Essendo uno psicologo, la mia scelta potrà apparire ancora più strana. Dopotutto, proprio la psicologia ha contribuito alla fortuna del concetto di “aggressività”: è facile notare come nel lessico scientifico occupi un posto di primo piano. Anche nelle nostre conversazioni quotidiane, il termine “aggressivo” è usato per descrivere un numero infinito di comportamenti con cui singoli o gruppi cercano di raggiungere i propri scopi e interessi gli uni contro gli altri. Così, possiamo dire che un bullo, un soldato, un politico, un atleta, un partner e così via siano aggressivi. Ma aggressività è un “termine sfortunato”: è soggetto a innumerevoli dispute semantiche, tali da rendere evidente che siamo in presenza di un concetto interpretativo piuttosto che descrittivo. Inoltre, a me pare che molti psicologi (e non solo) siano caduti nella trappola di credere che una moltitudine di comportamenti assai diversi siano riconducibili a un’unica categoria “naturale”, l’aggressività appunto. Proprio analizzando criticamente un simile convincimento, sono giunto alla conclusione che l’aggressività è veramente un concetto-valigia, ci si può infilare di tutto e di più, e quindi mi sembra scientificamente poco spendibile per comprendere e spiegare la varie e mutevoli forme della conflittualità umana. Per questo motivo preferisco il ricorso al concetto di violenza. Non che questo concetto sia privo di ambiguità, tutt’altro; ma rigettando l’alveo “naturale” dove si fa accasare la nozione di aggressività, il ricorso al concetto di violenza costringe a fare i conti con queste ambiguità, rendendole esplicite.
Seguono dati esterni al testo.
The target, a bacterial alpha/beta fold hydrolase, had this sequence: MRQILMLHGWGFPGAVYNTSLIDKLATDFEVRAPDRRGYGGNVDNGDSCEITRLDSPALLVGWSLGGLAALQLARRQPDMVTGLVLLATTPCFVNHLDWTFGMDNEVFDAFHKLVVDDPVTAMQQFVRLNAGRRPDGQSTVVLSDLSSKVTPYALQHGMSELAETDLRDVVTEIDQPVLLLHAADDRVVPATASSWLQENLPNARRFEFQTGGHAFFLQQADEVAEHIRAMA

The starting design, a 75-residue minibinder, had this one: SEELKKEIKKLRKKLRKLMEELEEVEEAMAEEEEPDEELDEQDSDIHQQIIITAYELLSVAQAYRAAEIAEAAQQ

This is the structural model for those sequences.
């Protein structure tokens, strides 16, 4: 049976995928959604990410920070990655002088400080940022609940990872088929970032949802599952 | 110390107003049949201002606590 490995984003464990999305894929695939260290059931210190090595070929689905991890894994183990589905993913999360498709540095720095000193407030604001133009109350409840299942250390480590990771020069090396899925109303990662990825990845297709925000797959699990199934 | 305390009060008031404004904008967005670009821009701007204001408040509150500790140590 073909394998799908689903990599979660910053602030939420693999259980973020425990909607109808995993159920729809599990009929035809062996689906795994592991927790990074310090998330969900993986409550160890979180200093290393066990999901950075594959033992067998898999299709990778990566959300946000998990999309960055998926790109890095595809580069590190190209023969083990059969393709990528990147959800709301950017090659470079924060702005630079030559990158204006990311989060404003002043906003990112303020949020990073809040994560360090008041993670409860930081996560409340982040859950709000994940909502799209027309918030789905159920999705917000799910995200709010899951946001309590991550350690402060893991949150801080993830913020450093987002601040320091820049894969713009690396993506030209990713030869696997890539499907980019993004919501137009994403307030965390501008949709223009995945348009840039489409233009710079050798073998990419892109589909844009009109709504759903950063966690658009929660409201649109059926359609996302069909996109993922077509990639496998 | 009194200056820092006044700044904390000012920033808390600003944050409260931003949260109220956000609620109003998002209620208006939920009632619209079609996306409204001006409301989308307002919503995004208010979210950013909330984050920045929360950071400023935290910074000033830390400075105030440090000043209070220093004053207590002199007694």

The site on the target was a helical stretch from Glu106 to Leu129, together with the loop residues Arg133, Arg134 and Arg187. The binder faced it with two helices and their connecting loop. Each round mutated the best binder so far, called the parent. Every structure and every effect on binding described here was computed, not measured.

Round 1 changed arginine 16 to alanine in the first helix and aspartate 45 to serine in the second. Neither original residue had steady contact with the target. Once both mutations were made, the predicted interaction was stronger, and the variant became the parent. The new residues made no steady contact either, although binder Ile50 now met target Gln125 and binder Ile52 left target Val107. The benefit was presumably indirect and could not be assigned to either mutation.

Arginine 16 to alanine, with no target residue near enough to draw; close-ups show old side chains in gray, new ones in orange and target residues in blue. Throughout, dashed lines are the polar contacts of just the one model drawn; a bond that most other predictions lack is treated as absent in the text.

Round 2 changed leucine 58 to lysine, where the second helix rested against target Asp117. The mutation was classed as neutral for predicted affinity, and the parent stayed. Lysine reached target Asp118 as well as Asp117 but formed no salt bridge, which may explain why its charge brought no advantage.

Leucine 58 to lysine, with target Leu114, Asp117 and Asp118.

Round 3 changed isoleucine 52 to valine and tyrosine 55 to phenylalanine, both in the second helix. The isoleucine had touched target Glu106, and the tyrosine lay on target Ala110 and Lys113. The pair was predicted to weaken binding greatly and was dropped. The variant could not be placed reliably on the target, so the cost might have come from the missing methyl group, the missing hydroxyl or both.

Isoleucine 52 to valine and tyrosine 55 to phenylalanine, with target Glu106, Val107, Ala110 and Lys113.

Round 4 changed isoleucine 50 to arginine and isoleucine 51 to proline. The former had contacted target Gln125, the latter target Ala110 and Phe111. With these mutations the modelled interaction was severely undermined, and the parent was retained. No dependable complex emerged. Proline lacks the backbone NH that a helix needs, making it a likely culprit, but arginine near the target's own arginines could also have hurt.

C’è davvero una “bestia” che si cela, in agguato, dentro ognuno di noi? Qualcosa di congenito e strutturale (un elemento biologico, un processo chimico, un fattore genetico)? O piuttosto qualcosa che prende forma nella relazione tra il soggetto e il mondo circostante?
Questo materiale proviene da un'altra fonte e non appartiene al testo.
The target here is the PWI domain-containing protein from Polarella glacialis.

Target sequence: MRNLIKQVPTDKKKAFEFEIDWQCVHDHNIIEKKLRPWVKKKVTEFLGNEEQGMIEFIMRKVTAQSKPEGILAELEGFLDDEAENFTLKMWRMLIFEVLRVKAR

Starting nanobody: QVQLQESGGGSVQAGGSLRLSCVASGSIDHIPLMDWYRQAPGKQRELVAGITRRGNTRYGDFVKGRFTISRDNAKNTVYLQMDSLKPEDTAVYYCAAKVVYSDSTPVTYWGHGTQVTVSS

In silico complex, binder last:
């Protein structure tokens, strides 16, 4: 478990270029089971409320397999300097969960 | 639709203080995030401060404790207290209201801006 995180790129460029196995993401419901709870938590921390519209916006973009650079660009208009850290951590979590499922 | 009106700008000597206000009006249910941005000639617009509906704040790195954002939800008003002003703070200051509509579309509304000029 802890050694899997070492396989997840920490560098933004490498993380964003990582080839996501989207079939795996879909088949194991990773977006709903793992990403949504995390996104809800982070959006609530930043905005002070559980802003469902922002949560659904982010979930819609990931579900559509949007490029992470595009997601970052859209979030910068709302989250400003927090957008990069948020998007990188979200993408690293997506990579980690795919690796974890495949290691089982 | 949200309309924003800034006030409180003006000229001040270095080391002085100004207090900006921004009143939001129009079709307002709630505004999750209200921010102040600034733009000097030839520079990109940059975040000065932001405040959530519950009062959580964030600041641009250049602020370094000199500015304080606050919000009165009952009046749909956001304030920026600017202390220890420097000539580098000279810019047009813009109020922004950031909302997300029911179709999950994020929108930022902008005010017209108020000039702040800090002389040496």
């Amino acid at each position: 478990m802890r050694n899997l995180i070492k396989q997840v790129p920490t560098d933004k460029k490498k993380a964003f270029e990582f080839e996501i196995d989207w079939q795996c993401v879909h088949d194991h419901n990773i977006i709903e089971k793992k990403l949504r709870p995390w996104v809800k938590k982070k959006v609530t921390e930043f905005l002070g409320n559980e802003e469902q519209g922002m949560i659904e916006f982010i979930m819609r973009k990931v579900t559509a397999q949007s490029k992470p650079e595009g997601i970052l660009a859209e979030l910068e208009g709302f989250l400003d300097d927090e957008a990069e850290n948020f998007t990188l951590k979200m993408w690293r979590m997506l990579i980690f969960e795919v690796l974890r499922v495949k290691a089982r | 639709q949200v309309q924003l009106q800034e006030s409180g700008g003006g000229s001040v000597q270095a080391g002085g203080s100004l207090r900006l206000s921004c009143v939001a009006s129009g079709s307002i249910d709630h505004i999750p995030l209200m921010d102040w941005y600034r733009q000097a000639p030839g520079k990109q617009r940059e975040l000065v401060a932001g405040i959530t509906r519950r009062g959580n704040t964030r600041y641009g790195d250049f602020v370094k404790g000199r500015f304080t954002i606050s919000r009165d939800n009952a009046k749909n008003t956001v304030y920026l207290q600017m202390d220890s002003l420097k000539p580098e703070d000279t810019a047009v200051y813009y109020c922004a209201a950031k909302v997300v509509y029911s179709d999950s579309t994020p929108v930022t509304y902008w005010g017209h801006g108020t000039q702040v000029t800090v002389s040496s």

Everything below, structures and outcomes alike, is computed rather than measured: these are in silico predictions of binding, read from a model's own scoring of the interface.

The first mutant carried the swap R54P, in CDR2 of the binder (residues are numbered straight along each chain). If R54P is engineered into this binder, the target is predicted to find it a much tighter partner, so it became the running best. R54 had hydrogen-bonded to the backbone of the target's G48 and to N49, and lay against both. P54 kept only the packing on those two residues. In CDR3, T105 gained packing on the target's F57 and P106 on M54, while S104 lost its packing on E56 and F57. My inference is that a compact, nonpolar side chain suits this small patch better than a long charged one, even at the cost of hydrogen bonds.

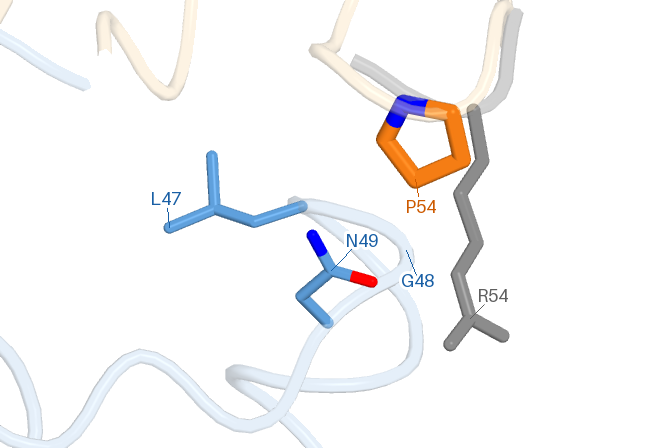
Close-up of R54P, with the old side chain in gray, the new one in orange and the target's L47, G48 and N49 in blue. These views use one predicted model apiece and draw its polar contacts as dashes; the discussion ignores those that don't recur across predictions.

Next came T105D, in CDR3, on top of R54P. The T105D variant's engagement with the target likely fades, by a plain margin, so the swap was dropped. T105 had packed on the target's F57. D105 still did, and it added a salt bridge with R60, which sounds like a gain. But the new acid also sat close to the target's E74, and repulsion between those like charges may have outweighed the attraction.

Nel libro muovo i miei passi dal cranio del brigante Villella, da cui Lombroso trarrà ispirazione per elaborare la teoria dell’uomo delinquente, svolgo l’analisi sull’aggressività intesa come “energia negativa” (istinti per Lorenz e pulsioni per Freud), mi inoltro nell’“evoluzionismo pop” (scimmie assassine e uomo cacciatore), per poi approdare alle neuroscienze (cervello primitivo), alla sociobiologia e alla psicologia evoluzionistica (lotta per la sopravvivenza e genecentrismo). Ebbene, in tutto questo peregrinare non ho trovato alcuna teoria scientifica in grado di poter affermare sulla base di un solido fondamento empirico che questa bestia (ossia l’aggressività) sia dentro di noi. Perciò il bilancio finale non può che essere uno solo: no, non c’è alcuna bestia dentro di noi. Non c’è alcuna traccia di quella essenza negativa chiamata “aggressività” che dovrebbe ricoprire il ruolo di causa di qualsiasi male commesso dagli esseri umani. E sono convinto che per capire la conflittualità umana dobbiamo abbandonare la falsa dicotomia tra “natura” e “cultura”, e guardare alla persona che agisce in un contesto.
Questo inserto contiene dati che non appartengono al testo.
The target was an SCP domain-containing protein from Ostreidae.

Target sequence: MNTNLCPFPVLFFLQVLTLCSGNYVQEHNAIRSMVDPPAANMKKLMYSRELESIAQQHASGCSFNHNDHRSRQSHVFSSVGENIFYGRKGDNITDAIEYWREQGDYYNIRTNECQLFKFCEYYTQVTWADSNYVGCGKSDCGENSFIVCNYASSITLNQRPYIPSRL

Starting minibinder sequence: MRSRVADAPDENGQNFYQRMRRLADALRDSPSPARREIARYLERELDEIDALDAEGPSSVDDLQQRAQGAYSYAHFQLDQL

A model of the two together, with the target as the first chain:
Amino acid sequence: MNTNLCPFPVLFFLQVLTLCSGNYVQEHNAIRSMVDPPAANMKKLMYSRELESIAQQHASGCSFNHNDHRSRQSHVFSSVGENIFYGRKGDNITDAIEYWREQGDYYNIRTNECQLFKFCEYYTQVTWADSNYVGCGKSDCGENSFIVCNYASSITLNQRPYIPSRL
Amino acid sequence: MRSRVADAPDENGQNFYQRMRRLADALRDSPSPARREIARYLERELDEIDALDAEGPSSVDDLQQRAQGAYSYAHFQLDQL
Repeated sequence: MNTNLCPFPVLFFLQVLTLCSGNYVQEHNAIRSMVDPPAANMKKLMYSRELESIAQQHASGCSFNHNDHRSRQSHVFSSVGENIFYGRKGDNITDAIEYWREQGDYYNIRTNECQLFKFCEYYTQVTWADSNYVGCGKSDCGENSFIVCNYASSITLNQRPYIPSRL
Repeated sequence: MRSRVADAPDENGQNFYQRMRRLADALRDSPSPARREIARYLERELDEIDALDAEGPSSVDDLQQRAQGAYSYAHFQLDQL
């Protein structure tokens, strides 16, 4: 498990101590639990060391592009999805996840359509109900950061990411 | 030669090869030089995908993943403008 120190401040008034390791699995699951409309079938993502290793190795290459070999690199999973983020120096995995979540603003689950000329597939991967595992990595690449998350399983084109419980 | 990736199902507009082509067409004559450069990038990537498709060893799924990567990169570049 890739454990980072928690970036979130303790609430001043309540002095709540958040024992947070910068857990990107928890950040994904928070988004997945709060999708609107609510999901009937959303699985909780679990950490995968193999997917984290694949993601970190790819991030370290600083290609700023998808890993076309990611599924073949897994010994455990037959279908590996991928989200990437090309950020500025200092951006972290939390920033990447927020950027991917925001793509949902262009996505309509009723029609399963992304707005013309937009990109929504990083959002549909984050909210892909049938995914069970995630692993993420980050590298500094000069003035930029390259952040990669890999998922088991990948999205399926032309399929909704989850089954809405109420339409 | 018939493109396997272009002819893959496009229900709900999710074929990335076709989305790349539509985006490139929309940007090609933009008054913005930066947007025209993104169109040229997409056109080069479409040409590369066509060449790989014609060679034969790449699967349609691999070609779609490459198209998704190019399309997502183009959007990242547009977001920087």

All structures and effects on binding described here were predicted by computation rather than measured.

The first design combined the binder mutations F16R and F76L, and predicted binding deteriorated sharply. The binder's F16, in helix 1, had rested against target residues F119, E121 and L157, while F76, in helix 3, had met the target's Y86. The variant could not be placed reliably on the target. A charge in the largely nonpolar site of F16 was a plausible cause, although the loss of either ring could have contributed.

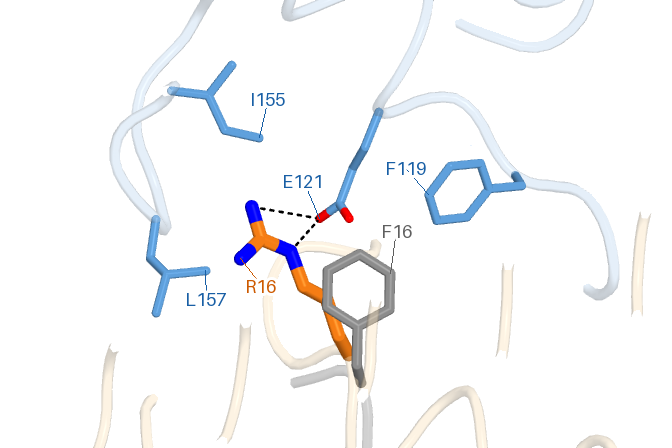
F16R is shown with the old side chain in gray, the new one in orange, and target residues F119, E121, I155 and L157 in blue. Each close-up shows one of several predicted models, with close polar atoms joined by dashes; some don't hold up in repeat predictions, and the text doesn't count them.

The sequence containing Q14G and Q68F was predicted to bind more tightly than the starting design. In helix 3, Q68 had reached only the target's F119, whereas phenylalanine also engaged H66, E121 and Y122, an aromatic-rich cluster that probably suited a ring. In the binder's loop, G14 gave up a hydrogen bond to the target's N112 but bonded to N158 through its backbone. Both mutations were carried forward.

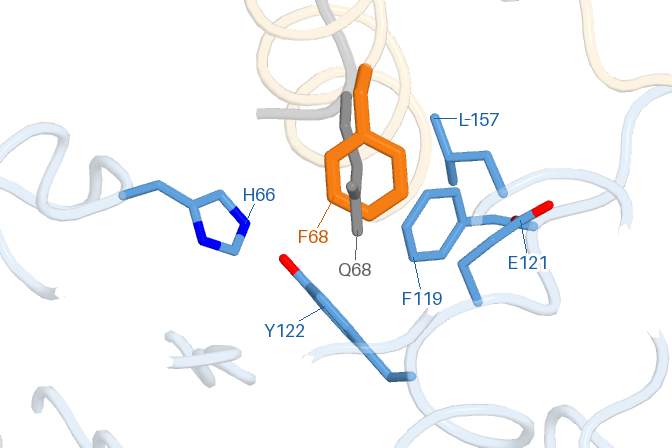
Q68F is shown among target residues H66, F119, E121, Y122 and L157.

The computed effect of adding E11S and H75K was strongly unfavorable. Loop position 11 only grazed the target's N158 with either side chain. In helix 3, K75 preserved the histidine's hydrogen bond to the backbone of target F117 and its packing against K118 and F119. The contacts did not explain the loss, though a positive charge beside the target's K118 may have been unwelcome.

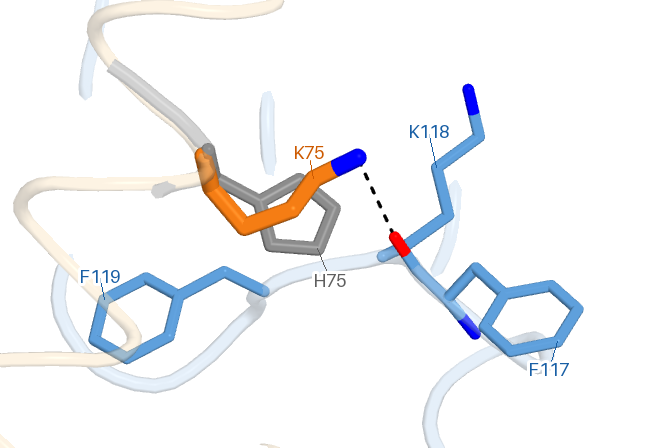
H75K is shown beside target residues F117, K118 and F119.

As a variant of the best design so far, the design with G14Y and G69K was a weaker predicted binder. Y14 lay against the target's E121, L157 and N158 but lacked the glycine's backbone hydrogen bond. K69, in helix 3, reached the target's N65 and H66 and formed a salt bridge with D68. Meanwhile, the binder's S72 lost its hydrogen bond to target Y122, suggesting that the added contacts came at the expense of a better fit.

Esiste insomma la “violenza in sé”?
Secondo il World Report on Violence and Health la violenza è “l’uso intenzionale della forza fisica o del potere, minacciato o reale, contro se stessi, un’altra persona, o contro un gruppo o una comunità, che determini o che abbia un’elevata probabilità di determinare lesioni, morte, danni psicologici, compromissione dello sviluppo o deprivazioni”. A me pare che questa definizione, smarcandosi dal concetto di aggressività, segnala che il ricorso alla nozione di violenza avviene perché lo scopo dell’agente è socialmente condannabile o comunque problematico. E, oggigiorno, si parla di violenza non soltanto quando si cagiona una lesione o si pratica con la forza una costrizione alla soggettiva libertà, ma altresì quando con strumenti qualsiasi, anche psicologici, vengono inferti danni e procurate sofferenze di qualsiasi tipo.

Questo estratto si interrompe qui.